Data to use —
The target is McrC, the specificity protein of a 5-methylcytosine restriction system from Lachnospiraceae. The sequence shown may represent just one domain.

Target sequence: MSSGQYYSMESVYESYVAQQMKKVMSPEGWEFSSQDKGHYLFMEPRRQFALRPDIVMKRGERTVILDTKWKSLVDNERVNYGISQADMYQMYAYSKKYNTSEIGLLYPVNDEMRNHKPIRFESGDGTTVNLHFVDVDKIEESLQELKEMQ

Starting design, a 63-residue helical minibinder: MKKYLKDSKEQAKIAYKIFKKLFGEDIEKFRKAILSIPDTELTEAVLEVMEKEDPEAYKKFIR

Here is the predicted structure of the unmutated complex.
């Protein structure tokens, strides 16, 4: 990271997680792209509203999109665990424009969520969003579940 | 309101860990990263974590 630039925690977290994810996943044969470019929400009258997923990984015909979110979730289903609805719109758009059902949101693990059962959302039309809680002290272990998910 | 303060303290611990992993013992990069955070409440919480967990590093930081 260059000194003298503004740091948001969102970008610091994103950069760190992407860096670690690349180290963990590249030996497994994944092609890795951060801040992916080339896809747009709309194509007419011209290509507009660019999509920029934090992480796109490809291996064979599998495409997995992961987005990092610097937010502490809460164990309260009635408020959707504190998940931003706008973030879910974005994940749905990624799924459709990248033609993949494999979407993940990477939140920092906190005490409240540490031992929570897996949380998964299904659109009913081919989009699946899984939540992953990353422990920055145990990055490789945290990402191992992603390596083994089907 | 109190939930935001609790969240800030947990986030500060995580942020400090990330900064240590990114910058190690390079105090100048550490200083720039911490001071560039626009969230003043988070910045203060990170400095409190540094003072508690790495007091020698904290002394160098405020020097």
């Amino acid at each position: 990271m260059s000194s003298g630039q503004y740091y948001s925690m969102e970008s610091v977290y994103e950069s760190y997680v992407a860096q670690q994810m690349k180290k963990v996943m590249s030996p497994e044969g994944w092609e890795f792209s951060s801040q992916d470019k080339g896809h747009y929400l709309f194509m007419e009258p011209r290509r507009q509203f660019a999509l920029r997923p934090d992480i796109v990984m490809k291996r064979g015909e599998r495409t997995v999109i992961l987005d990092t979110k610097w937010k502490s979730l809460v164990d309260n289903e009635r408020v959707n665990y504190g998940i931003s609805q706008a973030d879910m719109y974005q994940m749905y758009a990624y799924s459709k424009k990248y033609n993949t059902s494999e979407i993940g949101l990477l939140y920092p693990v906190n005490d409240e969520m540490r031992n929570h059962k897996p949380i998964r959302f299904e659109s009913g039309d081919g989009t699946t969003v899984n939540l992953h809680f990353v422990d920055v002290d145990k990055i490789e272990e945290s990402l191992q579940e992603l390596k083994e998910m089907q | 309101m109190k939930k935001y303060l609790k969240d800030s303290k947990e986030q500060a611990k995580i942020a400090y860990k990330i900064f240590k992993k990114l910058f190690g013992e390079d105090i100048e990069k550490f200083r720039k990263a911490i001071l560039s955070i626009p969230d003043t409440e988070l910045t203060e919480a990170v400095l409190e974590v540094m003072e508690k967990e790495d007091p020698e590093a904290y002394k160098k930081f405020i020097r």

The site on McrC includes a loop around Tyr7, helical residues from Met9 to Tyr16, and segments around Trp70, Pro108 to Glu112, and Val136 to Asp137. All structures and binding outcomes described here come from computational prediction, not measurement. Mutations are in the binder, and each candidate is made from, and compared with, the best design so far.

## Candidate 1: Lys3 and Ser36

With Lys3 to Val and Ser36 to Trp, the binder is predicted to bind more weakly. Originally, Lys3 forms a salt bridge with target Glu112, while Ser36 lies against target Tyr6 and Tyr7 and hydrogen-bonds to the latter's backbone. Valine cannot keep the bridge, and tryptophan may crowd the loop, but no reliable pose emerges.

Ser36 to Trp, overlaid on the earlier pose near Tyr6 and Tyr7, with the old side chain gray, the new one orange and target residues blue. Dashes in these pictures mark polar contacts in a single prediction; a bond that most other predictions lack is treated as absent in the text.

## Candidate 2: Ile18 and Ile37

Task directions — Transcribe the material exactly, stopping after the "Here is the" line.

Your response —
The target is McrC, the specificity protein of a 5-methylcytosine restriction system from Lachnospiraceae. The sequence shown may represent just one domain.

Target sequence: MSSGQYYSMESVYESYVAQQMKKVMSPEGWEFSSQDKGHYLFMEPRRQFALRPDIVMKRGERTVILDTKWKSLVDNERVNYGISQADMYQMYAYSKKYNTSEIGLLYPVNDEMRNHKPIRFESGDGTTVNLHFVDVDKIEESLQELKEMQ

Starting design, a 63-residue helical minibinder: MKKYLKDSKEQAKIAYKIFKKLFGEDIEKFRKAILSIPDTELTEAVLEVMEKEDPEAYKKFIR

Here is the predicted structure of the unmutated complex.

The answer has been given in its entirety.